肩関節は骨同士が軟骨で接する「関節面」が小さく、腱板と呼ばれるベルトのような組織が上腕骨頭の大部分を覆っています。腕を持ち上げてバンザイの状態にすると、腱板は肩峰(肩甲骨の最外側)や靱帯からなる「アーチ」の下に潜り込む仕組みになっています。その「アーチ」と腱板の間には肩峰下滑液包という潤滑液的なクッションのような組織もあります。
腱板は、棘上筋腱、棘下筋腱、肩甲下筋腱、小円筋腱の4つからなっています。
その働きは上腕骨頭を関節窩にひきつける働き、上腕骨頭を回旋(かいせん:ひねる)させる働き、肩関節の強力な外転筋である三角筋の筋力を効率よく引き出す働きをしています。
40歳以上で男性(男62%、左32%)に好発します。発症年齢のピ一クは60歳代です。肩の痛みや、運動障害、夜間痛で睡眠がとれないなどが来院する理由です。運動痛(肩を動かすときの痛み)はありますが、多くの患者さんは肩の挙上は可能です。
五十肩と違うところは、拘縮(こうしゅく)、すなわち関節の動きが硬くなることが少ないことです。
他には挙上(きょじょう:肩をあげる)するときに力が入らない、挙上するときに肩の前上面でジョリジョリという軋轢(あつれき)音がするという訴えもあります。

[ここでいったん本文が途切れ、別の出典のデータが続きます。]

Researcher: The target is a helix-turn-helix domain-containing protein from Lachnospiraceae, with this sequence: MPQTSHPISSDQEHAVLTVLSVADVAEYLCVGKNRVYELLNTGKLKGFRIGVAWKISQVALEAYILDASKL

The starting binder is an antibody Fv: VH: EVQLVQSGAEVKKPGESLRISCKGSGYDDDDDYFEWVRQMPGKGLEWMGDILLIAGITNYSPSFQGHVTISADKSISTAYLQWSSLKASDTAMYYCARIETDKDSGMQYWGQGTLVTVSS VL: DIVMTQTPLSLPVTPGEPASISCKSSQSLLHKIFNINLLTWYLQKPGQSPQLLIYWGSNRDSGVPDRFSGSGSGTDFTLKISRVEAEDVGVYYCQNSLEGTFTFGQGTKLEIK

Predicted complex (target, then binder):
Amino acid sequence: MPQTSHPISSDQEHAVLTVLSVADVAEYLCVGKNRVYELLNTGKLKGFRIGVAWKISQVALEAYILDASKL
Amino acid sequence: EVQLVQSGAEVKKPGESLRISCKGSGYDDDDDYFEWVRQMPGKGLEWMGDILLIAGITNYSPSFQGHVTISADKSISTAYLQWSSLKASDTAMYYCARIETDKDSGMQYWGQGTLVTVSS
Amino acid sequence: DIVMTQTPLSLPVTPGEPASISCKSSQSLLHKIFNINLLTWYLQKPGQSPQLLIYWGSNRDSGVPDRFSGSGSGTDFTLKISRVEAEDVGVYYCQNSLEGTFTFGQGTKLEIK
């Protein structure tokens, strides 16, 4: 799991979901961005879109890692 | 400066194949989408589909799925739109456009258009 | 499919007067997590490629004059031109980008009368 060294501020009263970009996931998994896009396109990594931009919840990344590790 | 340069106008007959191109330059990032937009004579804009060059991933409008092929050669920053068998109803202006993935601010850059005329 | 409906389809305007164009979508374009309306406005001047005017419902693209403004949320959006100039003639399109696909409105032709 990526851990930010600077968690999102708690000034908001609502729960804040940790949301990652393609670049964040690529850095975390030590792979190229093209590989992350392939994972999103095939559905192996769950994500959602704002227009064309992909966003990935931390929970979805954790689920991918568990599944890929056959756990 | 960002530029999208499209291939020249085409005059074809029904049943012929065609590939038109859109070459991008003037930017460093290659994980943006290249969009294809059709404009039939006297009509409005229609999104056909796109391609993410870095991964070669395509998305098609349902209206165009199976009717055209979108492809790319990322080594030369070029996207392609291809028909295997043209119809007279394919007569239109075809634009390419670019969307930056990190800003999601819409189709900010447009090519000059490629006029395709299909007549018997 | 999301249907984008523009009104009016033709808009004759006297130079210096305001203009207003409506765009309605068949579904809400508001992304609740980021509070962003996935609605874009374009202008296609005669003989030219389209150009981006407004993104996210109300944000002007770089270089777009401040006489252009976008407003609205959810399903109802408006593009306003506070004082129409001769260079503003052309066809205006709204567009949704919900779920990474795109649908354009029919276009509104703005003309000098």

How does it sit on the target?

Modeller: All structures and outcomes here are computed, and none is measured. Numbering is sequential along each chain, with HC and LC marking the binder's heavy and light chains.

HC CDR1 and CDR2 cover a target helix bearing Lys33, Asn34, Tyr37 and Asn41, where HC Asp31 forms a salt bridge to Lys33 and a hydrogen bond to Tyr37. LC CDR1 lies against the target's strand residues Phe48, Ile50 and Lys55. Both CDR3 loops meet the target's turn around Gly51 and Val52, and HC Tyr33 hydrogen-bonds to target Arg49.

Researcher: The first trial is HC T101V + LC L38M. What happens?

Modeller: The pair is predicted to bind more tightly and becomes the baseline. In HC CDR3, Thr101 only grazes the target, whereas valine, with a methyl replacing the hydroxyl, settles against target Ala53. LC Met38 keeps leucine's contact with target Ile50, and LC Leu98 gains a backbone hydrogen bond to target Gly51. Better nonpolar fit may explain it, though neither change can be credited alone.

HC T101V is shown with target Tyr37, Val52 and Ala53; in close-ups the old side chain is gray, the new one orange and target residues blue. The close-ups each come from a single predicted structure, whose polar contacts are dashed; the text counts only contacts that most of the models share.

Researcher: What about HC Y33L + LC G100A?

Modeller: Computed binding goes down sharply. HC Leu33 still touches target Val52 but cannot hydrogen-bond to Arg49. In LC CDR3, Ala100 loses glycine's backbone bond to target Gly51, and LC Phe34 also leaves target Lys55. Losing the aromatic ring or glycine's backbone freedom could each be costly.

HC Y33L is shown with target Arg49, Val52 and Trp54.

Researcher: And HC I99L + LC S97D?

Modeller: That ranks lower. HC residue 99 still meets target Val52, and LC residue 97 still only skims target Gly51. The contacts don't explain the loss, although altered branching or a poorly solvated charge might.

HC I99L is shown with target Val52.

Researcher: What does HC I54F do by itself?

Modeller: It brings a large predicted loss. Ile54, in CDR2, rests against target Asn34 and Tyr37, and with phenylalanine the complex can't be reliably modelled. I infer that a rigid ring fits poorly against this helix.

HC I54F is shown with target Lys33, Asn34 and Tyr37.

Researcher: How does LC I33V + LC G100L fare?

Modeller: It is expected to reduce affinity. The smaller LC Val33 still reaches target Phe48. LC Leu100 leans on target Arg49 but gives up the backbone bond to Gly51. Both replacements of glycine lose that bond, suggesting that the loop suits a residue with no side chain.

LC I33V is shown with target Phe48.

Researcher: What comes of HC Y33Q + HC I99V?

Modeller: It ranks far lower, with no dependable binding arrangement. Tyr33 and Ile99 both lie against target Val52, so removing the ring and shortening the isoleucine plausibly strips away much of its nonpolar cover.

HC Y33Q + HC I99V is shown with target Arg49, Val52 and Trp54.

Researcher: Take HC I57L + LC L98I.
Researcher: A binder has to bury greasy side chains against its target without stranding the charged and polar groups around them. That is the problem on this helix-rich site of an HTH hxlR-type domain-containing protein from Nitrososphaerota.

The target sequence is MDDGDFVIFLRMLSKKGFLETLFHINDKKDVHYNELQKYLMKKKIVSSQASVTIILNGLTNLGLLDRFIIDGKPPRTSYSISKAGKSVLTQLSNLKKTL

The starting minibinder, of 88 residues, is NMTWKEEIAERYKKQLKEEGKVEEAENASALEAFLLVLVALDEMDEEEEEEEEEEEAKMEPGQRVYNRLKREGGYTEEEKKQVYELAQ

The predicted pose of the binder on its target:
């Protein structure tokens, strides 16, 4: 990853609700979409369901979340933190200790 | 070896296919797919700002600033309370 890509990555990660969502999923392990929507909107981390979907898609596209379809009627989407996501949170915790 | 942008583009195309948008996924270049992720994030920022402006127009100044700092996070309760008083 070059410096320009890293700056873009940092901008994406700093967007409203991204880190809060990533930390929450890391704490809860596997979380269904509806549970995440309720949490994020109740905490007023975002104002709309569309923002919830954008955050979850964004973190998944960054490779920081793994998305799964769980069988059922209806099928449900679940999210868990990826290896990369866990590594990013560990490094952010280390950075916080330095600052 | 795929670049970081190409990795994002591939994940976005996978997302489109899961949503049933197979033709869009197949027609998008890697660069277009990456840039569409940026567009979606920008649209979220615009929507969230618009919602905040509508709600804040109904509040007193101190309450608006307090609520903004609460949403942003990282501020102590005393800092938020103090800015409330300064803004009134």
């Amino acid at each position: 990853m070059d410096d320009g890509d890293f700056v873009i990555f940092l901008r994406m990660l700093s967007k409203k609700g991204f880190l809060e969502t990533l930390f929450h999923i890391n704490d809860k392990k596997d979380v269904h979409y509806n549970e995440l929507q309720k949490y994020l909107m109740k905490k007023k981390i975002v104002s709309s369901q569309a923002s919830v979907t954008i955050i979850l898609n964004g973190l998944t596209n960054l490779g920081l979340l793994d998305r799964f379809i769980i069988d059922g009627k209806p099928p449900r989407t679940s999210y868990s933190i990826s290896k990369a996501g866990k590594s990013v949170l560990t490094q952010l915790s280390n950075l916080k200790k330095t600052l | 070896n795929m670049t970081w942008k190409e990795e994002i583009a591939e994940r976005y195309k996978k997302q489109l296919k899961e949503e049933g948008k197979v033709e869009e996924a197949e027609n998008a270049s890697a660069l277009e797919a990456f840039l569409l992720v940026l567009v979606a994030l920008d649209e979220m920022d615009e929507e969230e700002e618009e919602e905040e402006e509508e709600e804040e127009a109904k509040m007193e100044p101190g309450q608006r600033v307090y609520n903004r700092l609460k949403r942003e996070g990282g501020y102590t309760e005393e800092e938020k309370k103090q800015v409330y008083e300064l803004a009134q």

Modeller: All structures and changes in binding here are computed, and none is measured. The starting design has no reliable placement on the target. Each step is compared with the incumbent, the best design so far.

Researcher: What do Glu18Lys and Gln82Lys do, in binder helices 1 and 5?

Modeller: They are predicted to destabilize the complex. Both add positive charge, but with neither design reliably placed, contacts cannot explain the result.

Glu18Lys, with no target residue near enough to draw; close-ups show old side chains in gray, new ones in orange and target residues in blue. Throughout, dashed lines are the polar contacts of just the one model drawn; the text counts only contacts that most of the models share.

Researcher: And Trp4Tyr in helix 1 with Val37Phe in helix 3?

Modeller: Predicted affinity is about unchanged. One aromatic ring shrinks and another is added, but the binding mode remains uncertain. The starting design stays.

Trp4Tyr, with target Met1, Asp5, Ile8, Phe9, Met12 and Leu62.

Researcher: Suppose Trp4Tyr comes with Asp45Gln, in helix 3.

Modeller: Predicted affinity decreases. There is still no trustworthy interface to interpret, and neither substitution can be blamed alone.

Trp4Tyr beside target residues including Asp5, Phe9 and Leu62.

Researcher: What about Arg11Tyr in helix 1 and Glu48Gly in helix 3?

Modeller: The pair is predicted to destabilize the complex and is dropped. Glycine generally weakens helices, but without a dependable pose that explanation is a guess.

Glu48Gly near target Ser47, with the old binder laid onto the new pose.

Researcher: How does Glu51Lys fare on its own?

断裂の背景には、腱板が肩峰と上腕骨頭にはさまれているという解剖学的背景と、腱板の老化とがありますので、中年以降の病気といえます。明らかな外傷によるものは半数で、残りははっきりとした原因はなく、日常生活の動作の中で、断裂がおきます。男性の右肩に多いことから、肩の使いすぎが原因となっていることが推測されます。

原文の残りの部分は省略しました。